> _Task prompt_:
Using the listing below, copy exactly each line from the one that has "Binder Met47 to" through the one that has "Leu15 to Lys"; omit the pictures.
(Beginning of Study material)
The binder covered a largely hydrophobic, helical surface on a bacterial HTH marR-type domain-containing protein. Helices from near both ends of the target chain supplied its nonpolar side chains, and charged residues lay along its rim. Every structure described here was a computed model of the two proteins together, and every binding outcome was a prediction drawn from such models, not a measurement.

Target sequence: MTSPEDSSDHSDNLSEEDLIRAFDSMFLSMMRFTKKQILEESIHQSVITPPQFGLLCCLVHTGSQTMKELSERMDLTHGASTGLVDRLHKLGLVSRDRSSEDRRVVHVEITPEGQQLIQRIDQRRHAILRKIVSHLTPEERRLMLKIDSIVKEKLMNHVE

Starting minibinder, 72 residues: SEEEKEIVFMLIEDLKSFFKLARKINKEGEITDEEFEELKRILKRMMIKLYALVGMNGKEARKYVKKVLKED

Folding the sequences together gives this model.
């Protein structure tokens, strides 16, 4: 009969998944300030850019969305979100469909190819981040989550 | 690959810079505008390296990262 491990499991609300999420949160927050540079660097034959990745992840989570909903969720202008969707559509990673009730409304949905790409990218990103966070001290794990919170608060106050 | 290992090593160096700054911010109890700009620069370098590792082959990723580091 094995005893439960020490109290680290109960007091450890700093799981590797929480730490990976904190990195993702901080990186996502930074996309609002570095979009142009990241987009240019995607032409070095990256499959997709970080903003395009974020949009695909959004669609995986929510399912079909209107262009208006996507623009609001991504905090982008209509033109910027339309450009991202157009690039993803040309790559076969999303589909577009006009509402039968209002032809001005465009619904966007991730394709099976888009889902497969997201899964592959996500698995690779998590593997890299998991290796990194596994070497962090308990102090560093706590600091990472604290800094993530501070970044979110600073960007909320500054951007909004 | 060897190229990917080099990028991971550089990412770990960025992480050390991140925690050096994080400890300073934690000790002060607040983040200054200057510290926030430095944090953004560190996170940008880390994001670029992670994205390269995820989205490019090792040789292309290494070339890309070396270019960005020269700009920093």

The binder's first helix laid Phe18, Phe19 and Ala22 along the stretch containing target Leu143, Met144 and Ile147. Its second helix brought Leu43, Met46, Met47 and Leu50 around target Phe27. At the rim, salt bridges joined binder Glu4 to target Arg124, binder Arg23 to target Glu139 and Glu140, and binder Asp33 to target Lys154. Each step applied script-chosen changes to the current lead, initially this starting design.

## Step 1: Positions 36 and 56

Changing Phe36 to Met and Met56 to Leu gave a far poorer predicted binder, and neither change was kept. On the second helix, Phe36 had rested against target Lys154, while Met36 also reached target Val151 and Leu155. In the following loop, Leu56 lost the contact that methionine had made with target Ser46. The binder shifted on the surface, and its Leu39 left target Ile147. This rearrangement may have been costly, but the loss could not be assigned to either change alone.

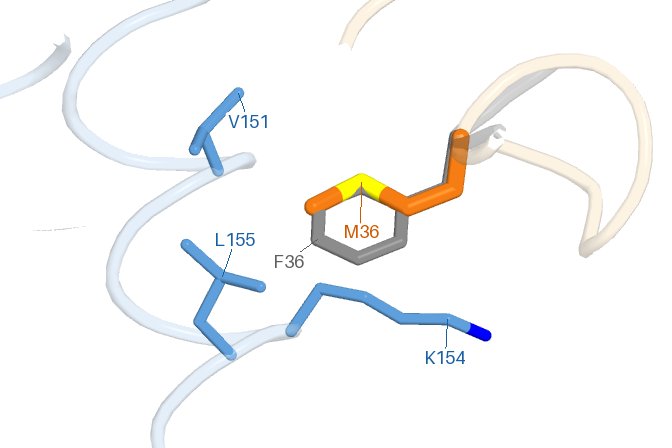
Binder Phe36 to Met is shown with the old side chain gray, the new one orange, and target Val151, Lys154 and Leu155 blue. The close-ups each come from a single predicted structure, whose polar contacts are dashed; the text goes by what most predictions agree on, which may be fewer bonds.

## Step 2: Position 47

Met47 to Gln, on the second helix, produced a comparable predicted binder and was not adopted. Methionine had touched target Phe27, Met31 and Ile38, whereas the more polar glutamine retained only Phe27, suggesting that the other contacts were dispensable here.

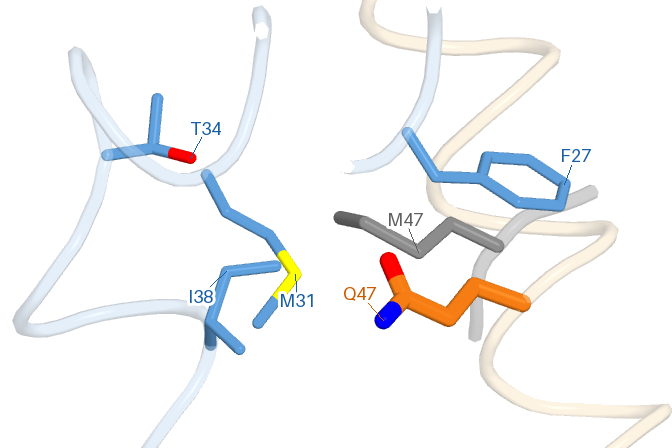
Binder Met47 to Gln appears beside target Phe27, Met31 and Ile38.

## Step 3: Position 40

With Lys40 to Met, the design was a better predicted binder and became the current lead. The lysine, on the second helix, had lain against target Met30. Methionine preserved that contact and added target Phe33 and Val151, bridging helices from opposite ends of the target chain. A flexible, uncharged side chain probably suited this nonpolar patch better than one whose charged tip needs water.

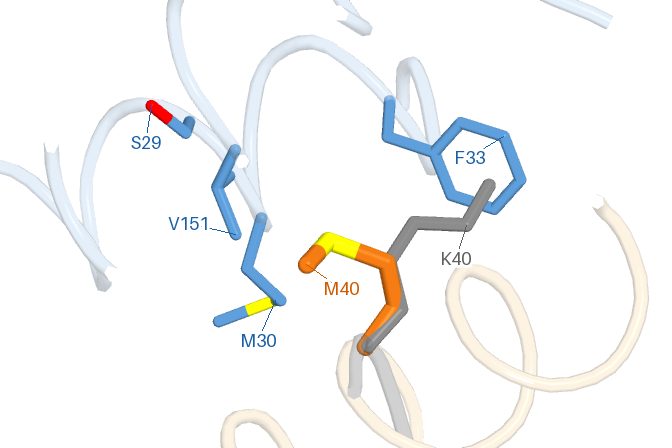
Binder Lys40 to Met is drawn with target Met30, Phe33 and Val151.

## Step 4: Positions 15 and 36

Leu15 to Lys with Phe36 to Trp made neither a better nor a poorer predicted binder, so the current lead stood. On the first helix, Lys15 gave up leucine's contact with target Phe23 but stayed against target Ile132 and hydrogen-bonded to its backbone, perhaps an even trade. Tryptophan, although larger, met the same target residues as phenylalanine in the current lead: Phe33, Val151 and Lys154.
(End of Study material)
(Beginning of Study material)
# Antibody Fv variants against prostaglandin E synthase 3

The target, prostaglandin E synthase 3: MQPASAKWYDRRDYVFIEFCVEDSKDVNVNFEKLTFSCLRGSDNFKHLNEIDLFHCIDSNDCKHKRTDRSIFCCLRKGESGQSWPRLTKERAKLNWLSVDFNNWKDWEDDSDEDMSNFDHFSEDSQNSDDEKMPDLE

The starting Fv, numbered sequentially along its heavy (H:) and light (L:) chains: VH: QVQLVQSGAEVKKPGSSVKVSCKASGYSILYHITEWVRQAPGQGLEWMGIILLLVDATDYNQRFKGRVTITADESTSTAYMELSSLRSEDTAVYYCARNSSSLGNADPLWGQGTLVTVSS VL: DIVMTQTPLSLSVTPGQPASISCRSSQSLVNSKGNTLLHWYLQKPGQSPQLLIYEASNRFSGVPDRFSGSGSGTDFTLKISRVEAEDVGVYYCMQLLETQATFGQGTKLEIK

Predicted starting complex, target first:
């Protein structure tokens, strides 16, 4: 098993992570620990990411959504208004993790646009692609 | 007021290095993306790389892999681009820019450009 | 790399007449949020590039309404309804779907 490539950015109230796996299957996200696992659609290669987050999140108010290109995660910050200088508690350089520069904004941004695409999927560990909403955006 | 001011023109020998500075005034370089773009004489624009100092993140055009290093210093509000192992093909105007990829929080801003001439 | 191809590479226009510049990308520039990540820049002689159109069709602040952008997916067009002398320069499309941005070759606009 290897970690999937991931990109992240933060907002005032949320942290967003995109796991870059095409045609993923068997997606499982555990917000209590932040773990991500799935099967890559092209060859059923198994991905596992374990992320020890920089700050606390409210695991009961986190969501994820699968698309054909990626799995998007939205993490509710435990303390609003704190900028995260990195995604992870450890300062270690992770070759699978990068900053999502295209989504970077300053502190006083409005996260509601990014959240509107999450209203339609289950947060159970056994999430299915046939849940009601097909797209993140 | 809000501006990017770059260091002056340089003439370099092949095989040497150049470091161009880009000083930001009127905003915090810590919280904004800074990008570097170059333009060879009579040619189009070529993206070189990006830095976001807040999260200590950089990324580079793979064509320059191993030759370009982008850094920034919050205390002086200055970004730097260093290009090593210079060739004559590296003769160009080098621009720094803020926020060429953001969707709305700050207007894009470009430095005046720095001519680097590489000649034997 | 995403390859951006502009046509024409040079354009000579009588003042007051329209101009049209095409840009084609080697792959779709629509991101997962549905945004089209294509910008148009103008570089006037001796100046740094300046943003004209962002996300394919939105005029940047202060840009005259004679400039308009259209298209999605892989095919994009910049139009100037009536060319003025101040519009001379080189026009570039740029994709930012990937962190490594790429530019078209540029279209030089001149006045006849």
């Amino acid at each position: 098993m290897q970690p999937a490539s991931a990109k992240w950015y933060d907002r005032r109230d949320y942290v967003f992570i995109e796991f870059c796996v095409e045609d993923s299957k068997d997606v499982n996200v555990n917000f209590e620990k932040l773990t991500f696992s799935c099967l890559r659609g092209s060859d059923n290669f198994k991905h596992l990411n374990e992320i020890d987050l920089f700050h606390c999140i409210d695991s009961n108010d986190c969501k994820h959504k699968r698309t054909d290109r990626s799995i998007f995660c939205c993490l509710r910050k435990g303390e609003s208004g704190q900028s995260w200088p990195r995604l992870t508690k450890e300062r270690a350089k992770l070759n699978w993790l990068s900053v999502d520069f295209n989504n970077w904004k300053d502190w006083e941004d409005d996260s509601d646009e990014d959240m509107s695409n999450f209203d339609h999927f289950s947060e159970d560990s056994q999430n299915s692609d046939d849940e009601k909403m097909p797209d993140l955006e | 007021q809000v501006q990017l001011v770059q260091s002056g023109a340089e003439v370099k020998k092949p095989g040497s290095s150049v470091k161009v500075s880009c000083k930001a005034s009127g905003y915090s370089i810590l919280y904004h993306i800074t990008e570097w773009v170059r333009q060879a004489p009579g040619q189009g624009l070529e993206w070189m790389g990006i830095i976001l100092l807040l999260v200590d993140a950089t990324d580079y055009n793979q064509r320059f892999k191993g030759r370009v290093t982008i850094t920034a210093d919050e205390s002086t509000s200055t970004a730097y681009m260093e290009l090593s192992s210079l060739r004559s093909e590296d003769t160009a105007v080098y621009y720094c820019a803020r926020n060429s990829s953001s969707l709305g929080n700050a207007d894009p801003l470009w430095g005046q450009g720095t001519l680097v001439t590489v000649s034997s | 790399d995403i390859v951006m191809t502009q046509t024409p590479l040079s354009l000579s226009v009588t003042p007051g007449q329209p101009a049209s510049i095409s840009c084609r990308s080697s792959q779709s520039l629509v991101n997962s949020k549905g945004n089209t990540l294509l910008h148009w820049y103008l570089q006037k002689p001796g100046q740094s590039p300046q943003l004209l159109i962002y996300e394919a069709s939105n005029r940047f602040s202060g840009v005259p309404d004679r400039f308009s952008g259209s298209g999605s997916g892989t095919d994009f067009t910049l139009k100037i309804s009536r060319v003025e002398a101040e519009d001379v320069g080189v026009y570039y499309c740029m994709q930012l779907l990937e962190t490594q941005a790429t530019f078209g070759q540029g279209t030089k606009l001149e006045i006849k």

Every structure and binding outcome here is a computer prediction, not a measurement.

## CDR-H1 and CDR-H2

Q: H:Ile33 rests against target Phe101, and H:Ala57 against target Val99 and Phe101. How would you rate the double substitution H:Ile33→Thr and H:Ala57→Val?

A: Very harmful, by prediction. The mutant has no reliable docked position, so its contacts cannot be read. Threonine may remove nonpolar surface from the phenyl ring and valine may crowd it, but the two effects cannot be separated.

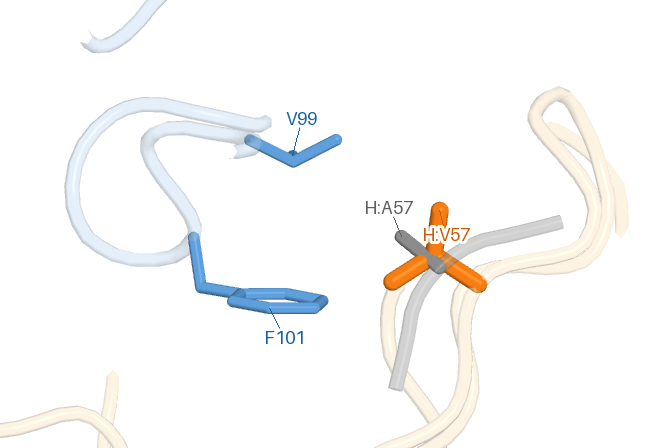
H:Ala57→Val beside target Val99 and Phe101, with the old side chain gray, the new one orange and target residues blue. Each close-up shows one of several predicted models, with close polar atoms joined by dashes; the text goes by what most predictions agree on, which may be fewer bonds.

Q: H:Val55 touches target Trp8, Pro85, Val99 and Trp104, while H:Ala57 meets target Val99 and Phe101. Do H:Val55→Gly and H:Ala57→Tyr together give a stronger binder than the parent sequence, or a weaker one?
(End of Study material)
> _Written solution_:
Binder Met47 to Gln appears beside target Phe27, Met31 and Ile38.

## Step 3: Position 40

With Lys40 to Met, the design was a better predicted binder and became the current lead. The lysine, on the second helix, had lain against target Met30. Methionine preserved that contact and added target Phe33 and Val151, bridging helices from opposite ends of the target chain. A flexible, uncharged side chain probably suited this nonpolar patch better than one whose charged tip needs water.

Binder Lys40 to Met is drawn with target Met30, Phe33 and Val151.

## Step 4: Positions 15 and 36

Leu15 to Lys with Phe36 to Trp made neither a better nor a poorer predicted binder, so the current lead stood. On the first helix, Lys15 gave up leucine's contact with target Phe23 but stayed against target Ile132 and hydrogen-bonded to its backbone, perhaps an even trade. Tryptophan, although larger, met the same target residues as phenylalanine in the current lead: Phe33, Val151 and Lys154.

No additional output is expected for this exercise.